In the Land of Twilight
- Author: Astrid Lindgren
- Original title: I Skymningslandet
- Illustrator: Marit Törnqvist
- Language: Swedish
- Genre: Children's literature, fantasy
- Publisher: Rabén & Sjögren
- Publication date: 1994
- Publication place: Sweden
- Published in English: 2012

= In the Land of Twilight =

1994 book by Astrid Lindgren

In the Land of Twilight (original title: I Skymningslandet) is a children's book written by Astrid Lindgren.

== Plot ==
Göran has a sick leg. Since a year, he has to stay in bed. One night he hears that his parents say that he will never be able to walk again. Göran is desperate, but that very evening he is visited by Mr. Lilyvale from the land of twilight. Mr. Lilyvale flies with Göran to his land. There Göran eats candy that grows on trees, drives a tram, visits the king, dances and sings. Then Mr. Lilyvale brings Göran home. Göran is no longer sad about his sick leg. Because every evening at dawn Mr. Lilyvale comes back and brings Göran to the land of twilight where Göran is able to fly.

== Background ==
Mr. Lilyvale (Swedish: Herr Liljonkvast) was a fantasy friend of Lindgren's daughter Karin. As a small flying old man, he visited her in her room in the evening. Lindgren's daughter explained that Mr. Lilyvale could not be seen by anyone else because he flew away and hid as soon as someone entered the room. Mr. Lilyvale is a more pleasant and friendly predecessor of Karlsson-on-the-Roof, into whom Mr. Lilyvale later turned, according to Astrid Lindgren.
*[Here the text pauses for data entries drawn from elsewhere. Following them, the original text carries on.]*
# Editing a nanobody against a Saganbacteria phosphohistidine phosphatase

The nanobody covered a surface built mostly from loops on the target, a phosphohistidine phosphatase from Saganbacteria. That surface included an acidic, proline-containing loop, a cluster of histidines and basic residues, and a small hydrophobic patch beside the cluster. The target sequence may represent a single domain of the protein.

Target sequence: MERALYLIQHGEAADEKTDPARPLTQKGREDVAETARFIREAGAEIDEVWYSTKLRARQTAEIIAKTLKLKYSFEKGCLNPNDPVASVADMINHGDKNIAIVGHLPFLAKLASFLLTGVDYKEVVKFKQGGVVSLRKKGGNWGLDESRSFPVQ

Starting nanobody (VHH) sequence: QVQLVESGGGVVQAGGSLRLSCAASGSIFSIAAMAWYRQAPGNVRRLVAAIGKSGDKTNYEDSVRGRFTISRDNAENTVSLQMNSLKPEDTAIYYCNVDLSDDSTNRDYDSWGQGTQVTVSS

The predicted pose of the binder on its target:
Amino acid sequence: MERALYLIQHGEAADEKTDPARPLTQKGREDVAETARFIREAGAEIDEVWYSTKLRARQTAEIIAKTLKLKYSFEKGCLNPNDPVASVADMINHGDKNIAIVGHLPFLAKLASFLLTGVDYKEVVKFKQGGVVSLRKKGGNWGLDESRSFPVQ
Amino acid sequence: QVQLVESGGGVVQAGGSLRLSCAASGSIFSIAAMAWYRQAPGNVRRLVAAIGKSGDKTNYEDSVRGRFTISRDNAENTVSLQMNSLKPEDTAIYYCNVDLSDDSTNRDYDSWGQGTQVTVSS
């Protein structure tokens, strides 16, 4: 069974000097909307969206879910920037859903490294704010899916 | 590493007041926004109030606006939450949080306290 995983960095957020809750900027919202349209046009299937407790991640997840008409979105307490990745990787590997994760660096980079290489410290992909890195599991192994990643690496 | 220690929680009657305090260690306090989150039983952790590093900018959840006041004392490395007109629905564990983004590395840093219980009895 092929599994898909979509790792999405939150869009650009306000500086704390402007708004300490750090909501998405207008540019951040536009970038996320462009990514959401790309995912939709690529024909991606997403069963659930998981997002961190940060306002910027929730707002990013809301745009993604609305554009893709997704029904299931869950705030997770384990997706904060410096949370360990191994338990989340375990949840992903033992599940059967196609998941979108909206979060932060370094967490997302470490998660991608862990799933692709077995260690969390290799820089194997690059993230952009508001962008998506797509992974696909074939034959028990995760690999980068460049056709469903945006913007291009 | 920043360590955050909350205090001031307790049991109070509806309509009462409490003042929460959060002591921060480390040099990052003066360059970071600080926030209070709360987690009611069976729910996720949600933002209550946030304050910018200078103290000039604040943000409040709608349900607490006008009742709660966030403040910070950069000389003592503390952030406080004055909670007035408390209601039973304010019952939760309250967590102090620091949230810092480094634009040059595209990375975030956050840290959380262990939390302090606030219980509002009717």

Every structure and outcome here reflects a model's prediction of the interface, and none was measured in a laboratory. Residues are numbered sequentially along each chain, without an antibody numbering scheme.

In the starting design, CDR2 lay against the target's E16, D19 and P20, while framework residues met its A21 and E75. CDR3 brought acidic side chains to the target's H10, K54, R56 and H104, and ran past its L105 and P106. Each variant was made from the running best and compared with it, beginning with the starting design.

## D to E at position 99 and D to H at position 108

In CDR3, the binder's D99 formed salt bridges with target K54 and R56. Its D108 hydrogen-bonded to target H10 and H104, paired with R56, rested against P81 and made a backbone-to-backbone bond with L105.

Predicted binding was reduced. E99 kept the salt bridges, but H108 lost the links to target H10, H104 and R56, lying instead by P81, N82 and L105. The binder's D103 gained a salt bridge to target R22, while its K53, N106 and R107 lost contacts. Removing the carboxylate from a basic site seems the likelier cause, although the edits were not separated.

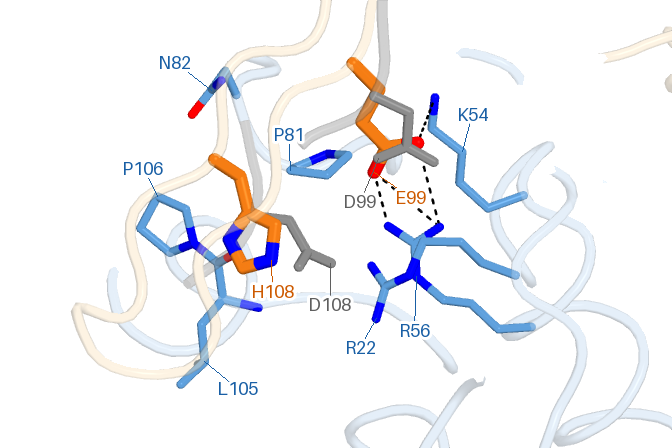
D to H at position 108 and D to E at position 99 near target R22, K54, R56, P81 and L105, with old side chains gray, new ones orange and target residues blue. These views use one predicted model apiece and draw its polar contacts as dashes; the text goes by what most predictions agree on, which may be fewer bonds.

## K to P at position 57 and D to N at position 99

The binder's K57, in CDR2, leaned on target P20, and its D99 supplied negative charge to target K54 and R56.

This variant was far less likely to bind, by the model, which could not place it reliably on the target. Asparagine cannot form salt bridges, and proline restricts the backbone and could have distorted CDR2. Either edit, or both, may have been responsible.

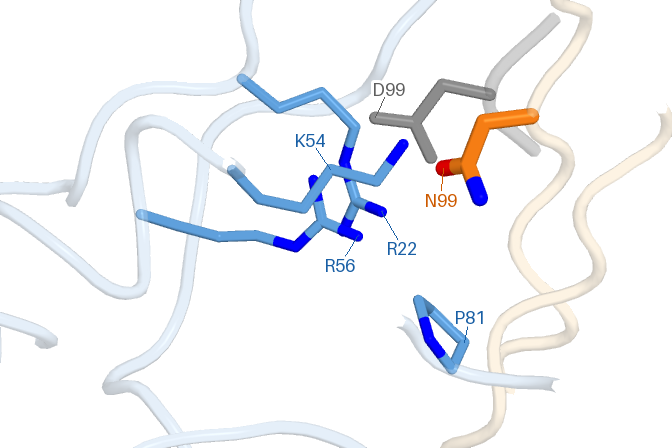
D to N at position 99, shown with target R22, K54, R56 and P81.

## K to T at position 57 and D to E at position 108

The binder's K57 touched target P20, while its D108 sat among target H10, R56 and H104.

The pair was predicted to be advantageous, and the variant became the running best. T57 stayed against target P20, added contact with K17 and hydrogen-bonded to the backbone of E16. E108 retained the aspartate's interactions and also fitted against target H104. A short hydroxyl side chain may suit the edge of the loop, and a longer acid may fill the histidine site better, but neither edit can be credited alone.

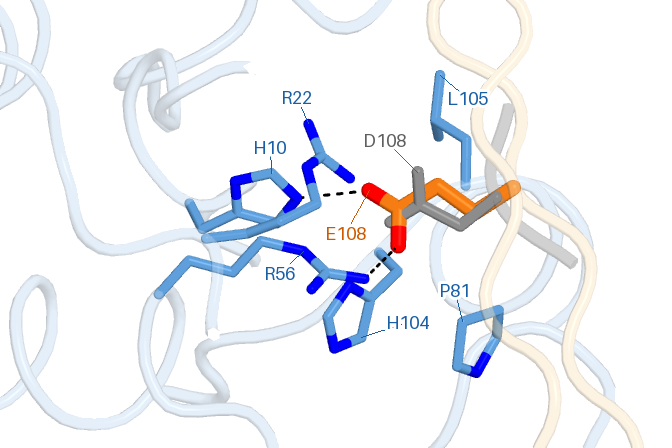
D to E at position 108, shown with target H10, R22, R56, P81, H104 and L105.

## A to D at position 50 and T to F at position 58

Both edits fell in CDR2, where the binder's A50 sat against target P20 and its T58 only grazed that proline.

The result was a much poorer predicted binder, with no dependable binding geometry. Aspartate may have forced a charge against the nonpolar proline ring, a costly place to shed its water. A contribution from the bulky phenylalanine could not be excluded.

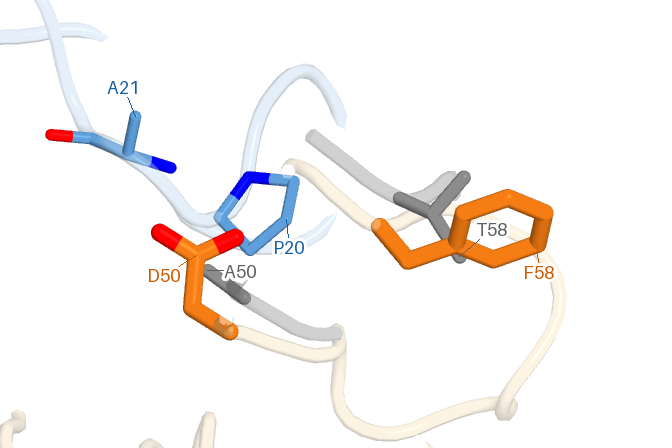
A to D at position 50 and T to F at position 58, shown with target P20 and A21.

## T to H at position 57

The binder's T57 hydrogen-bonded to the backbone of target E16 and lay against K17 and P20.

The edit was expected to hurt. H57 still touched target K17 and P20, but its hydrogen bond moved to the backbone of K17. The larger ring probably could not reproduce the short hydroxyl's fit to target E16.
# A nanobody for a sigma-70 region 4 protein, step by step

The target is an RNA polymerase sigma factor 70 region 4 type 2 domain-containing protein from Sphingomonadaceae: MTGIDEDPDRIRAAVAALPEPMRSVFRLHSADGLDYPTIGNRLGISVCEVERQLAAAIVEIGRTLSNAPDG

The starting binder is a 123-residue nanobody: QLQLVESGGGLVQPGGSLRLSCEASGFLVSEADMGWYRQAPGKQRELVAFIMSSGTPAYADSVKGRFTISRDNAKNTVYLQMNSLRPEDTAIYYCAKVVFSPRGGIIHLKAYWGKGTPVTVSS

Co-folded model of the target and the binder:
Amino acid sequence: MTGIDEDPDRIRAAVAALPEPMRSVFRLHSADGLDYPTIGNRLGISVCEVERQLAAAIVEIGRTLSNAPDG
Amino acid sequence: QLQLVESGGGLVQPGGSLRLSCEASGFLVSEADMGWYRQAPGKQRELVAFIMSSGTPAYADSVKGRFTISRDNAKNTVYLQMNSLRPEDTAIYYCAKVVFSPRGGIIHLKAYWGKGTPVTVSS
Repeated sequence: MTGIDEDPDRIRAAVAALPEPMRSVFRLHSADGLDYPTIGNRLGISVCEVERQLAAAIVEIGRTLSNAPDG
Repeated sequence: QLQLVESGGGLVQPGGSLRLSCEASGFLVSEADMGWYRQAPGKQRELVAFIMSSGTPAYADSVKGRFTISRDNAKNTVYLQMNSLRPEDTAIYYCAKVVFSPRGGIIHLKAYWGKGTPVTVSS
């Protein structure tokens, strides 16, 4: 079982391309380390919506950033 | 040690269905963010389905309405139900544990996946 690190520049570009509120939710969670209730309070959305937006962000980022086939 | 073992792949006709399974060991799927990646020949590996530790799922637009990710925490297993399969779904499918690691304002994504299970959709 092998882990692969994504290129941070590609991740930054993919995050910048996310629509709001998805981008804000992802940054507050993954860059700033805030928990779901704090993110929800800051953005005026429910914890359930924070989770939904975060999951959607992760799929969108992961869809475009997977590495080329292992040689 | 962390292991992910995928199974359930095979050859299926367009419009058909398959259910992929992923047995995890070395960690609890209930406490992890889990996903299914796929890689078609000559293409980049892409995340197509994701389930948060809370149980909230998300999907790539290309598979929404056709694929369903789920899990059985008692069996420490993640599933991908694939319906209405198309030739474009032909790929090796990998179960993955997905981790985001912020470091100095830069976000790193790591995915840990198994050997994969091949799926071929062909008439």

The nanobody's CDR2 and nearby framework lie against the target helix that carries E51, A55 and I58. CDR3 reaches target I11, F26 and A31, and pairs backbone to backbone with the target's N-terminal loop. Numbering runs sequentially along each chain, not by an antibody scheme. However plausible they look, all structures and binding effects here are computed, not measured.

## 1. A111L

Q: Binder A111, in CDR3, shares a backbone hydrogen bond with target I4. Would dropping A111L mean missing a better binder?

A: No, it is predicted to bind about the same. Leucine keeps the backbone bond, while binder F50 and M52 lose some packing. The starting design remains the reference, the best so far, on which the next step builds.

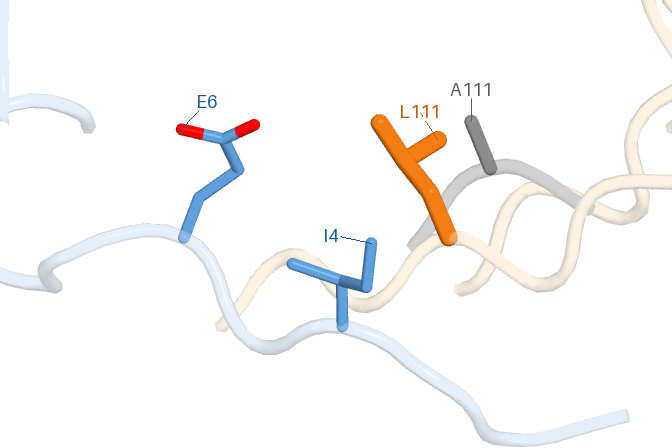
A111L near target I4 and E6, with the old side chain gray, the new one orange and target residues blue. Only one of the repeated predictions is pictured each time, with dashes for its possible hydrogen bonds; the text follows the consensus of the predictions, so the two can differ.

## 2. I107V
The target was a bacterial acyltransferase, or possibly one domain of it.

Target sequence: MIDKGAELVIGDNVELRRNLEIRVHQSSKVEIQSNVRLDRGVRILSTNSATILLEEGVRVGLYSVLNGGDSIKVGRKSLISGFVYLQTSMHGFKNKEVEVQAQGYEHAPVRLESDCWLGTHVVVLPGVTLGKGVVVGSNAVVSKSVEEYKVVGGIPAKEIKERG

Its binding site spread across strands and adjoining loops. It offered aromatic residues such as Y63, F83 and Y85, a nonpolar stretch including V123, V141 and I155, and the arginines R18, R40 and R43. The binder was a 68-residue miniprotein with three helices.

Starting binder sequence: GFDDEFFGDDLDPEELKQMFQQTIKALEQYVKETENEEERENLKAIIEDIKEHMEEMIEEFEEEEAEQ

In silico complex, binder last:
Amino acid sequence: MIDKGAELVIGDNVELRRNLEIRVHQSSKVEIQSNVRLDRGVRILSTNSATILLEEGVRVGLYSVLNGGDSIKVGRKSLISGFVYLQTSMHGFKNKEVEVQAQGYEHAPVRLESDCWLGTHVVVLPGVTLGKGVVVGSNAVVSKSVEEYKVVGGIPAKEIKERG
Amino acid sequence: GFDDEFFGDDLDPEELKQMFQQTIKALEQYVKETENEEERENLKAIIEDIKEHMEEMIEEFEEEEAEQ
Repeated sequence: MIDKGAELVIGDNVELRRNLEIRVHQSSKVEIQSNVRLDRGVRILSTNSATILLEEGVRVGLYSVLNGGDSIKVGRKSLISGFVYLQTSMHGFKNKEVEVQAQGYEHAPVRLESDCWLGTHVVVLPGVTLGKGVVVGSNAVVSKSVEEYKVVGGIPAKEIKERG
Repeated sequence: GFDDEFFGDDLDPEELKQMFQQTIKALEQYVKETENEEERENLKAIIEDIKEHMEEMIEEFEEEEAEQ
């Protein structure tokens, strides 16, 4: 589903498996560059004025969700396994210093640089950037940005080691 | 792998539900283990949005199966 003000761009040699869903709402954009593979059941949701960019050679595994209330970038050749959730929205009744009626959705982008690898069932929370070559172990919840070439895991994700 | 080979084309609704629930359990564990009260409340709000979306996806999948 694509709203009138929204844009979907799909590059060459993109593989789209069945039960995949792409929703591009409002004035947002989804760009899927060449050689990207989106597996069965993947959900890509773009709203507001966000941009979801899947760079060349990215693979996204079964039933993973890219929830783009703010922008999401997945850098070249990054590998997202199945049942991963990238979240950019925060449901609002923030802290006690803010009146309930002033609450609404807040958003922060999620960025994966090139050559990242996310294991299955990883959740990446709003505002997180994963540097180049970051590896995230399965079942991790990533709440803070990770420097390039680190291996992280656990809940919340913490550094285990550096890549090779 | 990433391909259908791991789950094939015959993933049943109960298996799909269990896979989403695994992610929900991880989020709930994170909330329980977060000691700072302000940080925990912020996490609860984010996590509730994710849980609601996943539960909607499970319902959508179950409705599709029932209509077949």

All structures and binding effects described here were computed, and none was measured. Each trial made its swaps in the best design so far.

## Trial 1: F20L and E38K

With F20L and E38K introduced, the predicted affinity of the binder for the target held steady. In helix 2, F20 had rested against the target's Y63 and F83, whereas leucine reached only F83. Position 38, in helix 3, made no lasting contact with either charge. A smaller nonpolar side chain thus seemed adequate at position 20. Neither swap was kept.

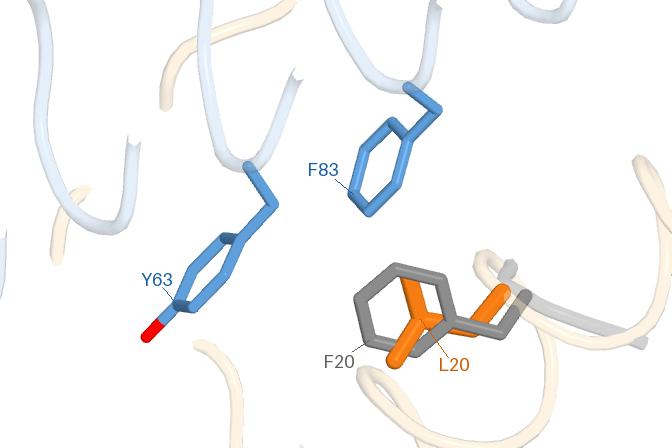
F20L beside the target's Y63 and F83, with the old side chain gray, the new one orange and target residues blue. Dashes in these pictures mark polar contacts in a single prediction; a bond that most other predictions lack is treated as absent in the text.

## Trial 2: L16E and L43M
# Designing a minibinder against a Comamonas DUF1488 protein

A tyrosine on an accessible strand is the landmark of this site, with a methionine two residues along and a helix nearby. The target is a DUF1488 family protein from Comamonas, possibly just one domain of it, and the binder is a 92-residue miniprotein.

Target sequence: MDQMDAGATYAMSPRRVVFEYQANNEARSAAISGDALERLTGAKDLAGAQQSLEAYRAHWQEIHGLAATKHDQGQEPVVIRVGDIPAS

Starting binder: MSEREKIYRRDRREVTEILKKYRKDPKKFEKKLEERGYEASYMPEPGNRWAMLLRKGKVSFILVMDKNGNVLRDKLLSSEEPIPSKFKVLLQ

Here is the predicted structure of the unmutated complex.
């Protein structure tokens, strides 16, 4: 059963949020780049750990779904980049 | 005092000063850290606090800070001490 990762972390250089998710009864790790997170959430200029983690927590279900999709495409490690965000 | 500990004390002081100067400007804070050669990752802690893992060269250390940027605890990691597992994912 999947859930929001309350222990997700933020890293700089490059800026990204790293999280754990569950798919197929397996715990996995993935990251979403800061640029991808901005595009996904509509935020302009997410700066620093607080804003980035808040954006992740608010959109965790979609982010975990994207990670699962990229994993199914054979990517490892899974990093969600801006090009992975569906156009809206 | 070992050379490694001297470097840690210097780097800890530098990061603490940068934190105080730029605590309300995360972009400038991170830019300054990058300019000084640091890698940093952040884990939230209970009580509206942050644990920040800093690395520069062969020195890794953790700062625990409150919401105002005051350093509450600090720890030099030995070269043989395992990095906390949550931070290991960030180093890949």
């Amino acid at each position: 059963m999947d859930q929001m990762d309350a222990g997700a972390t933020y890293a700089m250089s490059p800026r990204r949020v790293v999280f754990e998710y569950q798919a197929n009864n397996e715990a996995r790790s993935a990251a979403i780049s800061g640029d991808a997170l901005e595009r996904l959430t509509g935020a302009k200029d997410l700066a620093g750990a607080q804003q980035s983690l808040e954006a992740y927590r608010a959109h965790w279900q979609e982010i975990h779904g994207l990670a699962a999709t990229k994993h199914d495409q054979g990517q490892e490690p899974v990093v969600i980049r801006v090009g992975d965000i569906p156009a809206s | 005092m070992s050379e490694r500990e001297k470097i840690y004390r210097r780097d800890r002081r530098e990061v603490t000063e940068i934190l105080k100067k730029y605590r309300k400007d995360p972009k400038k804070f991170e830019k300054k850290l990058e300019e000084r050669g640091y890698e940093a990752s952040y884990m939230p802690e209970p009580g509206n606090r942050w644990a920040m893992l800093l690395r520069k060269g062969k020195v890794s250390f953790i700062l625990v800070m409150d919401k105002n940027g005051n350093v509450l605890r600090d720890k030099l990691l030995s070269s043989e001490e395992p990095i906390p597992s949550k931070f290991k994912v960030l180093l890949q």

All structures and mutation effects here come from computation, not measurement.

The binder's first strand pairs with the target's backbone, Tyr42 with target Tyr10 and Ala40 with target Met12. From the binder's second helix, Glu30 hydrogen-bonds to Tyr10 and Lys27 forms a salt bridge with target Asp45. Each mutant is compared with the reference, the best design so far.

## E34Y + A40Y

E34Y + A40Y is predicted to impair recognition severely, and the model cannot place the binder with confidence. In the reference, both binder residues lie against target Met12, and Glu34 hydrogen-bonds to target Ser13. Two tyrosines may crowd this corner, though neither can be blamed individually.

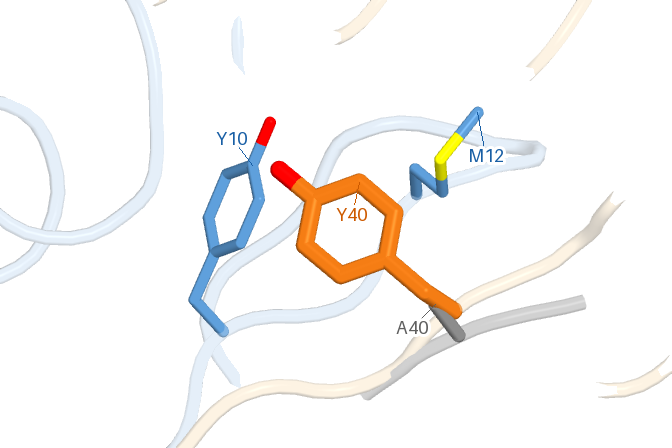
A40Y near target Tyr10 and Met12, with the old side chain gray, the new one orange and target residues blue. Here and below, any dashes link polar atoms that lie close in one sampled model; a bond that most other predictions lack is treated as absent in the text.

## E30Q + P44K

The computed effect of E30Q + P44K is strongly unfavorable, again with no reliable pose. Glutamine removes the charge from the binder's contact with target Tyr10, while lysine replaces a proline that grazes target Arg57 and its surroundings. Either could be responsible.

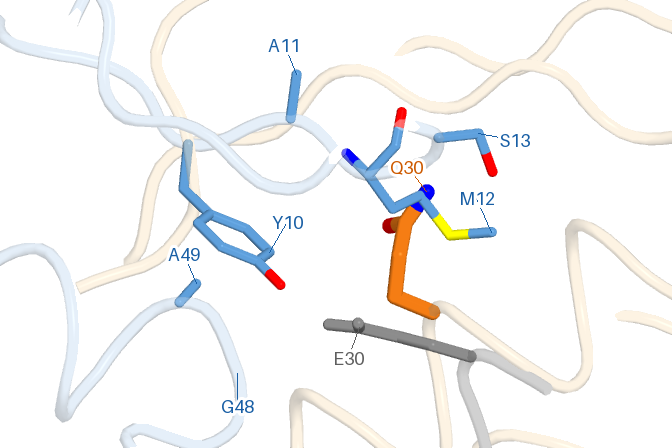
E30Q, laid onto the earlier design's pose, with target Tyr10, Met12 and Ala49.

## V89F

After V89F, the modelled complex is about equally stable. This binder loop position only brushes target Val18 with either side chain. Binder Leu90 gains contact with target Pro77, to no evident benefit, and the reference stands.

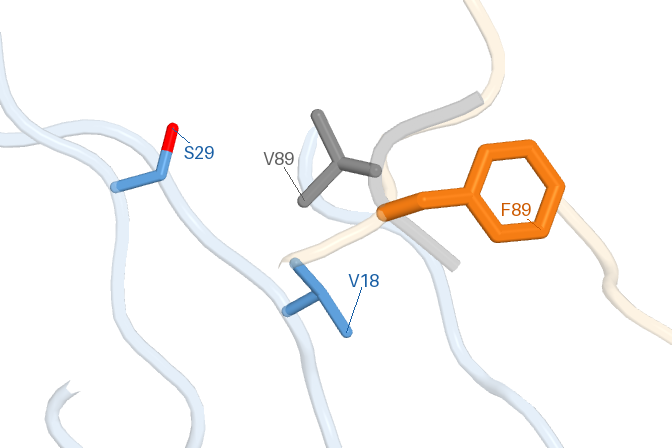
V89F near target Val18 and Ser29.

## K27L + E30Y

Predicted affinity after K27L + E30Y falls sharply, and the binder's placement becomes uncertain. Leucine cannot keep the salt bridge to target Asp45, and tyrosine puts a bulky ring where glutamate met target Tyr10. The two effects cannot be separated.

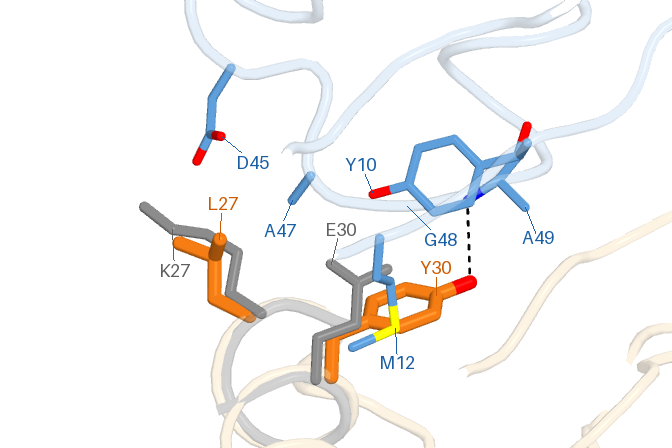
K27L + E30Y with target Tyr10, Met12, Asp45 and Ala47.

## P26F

The story takes place in locations near Astrid Lindgren's apartment at Dalagatan 46 in Stockholm. In front of the Odenplan station on the north side of Odengatan there is a row of houses in which the fairy tale begins. From there, the protagonists move across Stockholm. They can see the old town including the entertainment island of Djurgården, the Klara quarters, the Kronobergsparken, the museum Skansen, and they visit the island of Stadsholmen with the royal castle.

Although it is never mentioned directly, the Land of Twilight has all features of the afterlife world: it is inhabited by elderly people, or people wearing old-fashioned costumes; only rarely can Göran see children, including a girl with a kind face who he knew in the primary school, but Mr. Lilyvale mentions that she has long been in the Land of Twilight.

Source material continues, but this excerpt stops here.